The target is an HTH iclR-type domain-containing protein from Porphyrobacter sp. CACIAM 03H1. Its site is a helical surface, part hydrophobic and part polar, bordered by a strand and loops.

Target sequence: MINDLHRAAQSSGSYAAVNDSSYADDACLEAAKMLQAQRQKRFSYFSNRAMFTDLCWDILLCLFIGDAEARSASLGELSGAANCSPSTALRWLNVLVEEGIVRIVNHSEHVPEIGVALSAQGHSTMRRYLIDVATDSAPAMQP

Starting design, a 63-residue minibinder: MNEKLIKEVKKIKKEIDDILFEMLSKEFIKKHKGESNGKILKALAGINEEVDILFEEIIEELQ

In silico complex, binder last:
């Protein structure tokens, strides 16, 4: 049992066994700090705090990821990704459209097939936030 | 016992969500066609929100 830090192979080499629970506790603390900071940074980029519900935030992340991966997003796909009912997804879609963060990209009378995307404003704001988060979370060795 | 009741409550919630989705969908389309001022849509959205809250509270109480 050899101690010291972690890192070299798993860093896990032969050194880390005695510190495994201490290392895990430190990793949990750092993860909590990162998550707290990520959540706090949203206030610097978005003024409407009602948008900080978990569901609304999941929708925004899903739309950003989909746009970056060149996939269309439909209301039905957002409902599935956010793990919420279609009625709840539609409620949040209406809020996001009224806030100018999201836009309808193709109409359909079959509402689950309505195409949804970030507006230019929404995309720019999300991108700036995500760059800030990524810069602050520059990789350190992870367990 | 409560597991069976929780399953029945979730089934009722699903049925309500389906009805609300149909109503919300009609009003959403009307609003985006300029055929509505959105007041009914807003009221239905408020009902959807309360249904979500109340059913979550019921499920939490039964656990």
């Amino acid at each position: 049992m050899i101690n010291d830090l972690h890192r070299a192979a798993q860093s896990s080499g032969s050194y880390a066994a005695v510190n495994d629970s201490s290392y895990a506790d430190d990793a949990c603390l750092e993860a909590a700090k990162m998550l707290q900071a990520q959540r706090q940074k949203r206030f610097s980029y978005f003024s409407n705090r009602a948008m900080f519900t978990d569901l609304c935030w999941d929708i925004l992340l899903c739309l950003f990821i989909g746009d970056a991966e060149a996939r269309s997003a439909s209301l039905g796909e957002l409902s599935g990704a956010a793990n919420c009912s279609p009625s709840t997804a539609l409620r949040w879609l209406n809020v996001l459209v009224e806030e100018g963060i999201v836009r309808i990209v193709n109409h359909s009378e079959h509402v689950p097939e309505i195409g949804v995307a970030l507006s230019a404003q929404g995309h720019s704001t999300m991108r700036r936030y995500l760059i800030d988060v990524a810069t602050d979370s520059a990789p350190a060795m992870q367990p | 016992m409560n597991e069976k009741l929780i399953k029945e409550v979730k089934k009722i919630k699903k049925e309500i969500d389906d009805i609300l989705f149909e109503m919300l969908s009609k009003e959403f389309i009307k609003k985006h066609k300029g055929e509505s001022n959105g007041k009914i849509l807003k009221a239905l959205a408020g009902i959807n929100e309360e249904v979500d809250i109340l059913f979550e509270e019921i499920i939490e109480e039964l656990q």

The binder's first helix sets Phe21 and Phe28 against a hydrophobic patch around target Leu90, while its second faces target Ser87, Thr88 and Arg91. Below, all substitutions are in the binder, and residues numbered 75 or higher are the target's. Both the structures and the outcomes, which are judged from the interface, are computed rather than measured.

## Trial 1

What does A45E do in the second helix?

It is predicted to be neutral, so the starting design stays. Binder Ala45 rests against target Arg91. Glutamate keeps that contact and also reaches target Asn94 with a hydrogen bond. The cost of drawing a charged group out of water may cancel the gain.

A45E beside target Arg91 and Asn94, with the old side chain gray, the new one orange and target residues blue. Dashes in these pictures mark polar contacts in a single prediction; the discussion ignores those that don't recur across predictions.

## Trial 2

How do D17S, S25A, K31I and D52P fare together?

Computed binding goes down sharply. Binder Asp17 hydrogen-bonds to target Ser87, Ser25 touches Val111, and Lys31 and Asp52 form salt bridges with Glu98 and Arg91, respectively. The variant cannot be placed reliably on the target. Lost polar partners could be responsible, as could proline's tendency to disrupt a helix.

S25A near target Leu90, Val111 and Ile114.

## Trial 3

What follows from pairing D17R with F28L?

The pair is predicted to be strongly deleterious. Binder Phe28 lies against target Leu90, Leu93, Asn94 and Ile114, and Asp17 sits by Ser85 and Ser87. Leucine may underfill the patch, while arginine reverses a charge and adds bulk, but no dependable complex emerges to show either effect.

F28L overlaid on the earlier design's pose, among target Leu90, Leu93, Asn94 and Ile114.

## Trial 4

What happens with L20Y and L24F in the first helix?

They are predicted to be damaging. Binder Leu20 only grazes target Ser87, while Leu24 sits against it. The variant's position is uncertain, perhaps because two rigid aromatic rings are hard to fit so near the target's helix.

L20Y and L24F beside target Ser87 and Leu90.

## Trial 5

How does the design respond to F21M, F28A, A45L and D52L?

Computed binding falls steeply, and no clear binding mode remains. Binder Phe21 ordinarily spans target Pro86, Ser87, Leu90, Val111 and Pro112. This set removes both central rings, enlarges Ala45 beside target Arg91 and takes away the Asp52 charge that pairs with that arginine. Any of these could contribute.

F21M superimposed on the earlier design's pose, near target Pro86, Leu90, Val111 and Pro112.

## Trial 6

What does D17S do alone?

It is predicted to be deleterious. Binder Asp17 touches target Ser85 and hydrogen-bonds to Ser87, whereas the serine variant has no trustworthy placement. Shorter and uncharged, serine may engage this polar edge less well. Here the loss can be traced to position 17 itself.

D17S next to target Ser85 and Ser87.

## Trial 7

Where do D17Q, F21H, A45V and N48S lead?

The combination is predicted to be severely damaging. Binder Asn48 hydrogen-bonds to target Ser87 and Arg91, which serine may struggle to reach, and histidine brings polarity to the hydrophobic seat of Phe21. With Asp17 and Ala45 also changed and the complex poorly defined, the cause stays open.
::::::
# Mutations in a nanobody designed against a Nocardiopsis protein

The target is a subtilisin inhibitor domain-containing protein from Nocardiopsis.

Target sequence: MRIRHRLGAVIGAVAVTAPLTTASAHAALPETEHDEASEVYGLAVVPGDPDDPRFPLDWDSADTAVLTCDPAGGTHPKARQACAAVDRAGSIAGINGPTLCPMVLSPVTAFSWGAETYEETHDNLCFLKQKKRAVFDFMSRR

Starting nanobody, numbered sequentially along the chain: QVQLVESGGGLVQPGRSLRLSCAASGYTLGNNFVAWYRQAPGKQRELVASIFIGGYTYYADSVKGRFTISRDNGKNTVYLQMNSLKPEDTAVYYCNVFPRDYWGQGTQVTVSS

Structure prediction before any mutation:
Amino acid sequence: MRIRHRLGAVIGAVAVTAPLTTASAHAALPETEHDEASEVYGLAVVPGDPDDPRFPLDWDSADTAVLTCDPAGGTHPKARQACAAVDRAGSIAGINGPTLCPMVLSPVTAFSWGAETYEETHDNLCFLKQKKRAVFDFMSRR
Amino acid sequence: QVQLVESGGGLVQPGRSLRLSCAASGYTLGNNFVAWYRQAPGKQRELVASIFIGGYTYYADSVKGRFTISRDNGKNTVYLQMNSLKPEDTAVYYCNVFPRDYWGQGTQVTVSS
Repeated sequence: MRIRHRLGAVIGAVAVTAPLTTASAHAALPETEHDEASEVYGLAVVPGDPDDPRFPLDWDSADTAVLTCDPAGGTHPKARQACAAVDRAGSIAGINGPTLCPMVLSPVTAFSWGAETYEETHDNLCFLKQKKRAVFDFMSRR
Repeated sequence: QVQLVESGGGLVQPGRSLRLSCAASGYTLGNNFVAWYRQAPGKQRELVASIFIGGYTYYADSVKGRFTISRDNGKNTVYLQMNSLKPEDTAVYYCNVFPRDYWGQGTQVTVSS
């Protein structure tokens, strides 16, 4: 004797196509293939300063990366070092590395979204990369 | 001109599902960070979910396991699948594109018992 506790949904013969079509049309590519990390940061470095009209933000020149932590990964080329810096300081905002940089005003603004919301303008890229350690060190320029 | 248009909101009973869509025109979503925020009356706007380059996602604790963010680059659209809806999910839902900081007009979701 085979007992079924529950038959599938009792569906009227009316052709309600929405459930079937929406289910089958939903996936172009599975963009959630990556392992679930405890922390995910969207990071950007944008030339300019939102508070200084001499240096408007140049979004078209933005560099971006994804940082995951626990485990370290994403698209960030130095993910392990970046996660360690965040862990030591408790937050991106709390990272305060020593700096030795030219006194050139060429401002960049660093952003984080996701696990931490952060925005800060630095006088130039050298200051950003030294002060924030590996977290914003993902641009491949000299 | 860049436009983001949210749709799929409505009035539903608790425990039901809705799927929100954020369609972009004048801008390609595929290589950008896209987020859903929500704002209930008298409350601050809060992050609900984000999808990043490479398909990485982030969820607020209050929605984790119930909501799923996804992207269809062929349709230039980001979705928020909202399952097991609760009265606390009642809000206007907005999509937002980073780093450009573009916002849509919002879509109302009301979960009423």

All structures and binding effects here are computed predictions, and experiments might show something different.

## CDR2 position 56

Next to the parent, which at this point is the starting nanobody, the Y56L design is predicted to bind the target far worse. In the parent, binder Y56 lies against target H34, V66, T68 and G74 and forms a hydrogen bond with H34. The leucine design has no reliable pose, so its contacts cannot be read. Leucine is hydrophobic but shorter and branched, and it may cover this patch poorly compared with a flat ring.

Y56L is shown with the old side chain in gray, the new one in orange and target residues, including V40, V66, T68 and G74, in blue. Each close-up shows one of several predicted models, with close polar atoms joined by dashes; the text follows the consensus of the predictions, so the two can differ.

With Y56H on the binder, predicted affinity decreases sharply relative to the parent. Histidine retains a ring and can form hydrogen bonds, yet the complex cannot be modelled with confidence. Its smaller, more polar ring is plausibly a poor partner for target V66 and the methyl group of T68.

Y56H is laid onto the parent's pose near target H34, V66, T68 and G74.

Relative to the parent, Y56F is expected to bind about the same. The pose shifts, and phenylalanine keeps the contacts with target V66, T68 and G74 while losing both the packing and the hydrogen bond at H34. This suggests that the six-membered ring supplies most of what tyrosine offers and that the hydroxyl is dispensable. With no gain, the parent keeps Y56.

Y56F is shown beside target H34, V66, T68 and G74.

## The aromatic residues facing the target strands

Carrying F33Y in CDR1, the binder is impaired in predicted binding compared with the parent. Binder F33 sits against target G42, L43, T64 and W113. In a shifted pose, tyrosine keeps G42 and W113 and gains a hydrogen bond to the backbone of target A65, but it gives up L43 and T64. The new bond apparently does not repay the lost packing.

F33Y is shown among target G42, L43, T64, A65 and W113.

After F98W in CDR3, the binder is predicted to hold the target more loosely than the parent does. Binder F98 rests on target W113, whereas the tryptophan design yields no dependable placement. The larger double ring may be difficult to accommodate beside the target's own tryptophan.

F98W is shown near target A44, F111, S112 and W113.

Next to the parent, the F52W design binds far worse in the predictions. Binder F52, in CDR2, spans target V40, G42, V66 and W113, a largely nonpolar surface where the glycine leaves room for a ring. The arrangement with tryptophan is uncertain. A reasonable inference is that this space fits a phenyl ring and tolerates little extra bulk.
::::::
Task goal: The expected output is exactly the lines of the listing above between the line holding "All structures and" and the line holding "Y56L is shown", inclusive.

Reply to the task:
All structures and binding effects here are computed predictions, and experiments might show something different.

## CDR2 position 56

Next to the parent, which at this point is the starting nanobody, the Y56L design is predicted to bind the target far worse. In the parent, binder Y56 lies against target H34, V66, T68 and G74 and forms a hydrogen bond with H34. The leucine design has no reliable pose, so its contacts cannot be read. Leucine is hydrophobic but shorter and branched, and it may cover this patch poorly compared with a flat ring.

Y56L is shown with the old side chain in gray, the new one in orange and target residues, including V40, V66, T68 and G74, in blue. Each close-up shows one of several predicted models, with close polar atoms joined by dashes; the text follows the consensus of the predictions, so the two can differ.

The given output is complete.